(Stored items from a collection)
[Start of section]

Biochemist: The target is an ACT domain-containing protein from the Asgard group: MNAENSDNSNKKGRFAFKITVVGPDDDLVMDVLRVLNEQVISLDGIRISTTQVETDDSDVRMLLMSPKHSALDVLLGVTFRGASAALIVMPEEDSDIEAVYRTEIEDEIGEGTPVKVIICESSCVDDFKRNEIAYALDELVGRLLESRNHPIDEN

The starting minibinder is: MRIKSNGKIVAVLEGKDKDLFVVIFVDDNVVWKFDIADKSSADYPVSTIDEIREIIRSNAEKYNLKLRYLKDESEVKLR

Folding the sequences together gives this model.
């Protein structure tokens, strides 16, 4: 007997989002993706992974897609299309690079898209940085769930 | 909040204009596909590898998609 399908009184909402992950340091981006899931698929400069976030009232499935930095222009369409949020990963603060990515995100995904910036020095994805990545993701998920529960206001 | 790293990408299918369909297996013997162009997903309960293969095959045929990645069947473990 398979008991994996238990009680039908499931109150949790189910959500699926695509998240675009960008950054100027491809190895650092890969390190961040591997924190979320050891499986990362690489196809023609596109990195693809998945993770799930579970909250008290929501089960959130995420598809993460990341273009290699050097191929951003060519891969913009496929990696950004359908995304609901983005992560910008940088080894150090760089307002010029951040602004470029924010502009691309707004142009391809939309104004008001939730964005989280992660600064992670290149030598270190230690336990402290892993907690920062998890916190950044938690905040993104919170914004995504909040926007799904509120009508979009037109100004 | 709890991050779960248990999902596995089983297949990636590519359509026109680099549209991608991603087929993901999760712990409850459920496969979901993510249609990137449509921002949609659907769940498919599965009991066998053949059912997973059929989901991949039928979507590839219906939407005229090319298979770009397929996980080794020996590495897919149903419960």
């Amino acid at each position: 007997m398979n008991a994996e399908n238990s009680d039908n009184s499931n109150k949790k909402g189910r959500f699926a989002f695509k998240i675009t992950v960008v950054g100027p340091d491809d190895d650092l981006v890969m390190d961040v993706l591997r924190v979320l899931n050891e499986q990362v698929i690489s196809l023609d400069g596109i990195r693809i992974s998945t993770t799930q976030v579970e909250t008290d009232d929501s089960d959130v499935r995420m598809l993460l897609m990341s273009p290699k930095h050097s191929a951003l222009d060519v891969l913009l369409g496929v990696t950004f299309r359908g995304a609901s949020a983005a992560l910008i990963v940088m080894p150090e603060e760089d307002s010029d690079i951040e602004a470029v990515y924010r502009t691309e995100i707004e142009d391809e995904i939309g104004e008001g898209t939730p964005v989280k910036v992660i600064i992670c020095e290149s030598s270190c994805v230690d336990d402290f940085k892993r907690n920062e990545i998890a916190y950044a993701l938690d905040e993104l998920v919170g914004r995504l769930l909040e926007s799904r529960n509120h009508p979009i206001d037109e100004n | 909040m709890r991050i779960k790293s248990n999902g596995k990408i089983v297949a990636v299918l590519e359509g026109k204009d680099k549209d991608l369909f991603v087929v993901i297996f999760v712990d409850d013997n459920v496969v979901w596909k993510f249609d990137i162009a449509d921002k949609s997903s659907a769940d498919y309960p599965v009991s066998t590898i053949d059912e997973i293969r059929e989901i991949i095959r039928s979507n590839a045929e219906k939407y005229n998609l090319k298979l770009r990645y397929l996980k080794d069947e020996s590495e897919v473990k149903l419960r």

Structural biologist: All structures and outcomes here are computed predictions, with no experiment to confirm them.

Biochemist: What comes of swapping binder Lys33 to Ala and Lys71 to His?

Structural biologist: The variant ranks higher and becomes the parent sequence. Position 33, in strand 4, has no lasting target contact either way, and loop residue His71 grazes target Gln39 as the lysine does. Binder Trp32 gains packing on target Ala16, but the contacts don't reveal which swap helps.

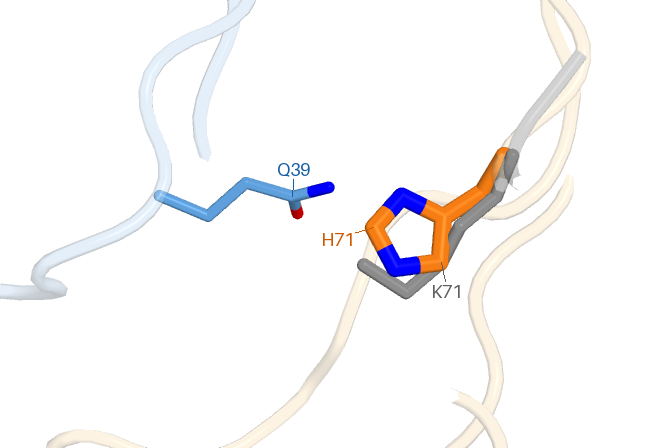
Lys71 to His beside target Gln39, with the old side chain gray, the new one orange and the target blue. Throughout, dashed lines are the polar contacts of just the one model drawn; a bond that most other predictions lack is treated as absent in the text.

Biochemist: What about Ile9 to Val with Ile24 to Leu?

[End of section]

Filter the lines above, keeping each one that contains the string "with".

Structural biologist: All structures and outcomes here are computed predictions, with no experiment to confirm them.
Lys71 to His beside target Gln39, with the old side chain gray, the new one orange and the target blue. Throughout, dashed lines are the polar contacts of just the one model drawn; a bond that most other predictions lack is treated as absent in the text.
Biochemist: What about Ile9 to Val with Ile24 to Leu?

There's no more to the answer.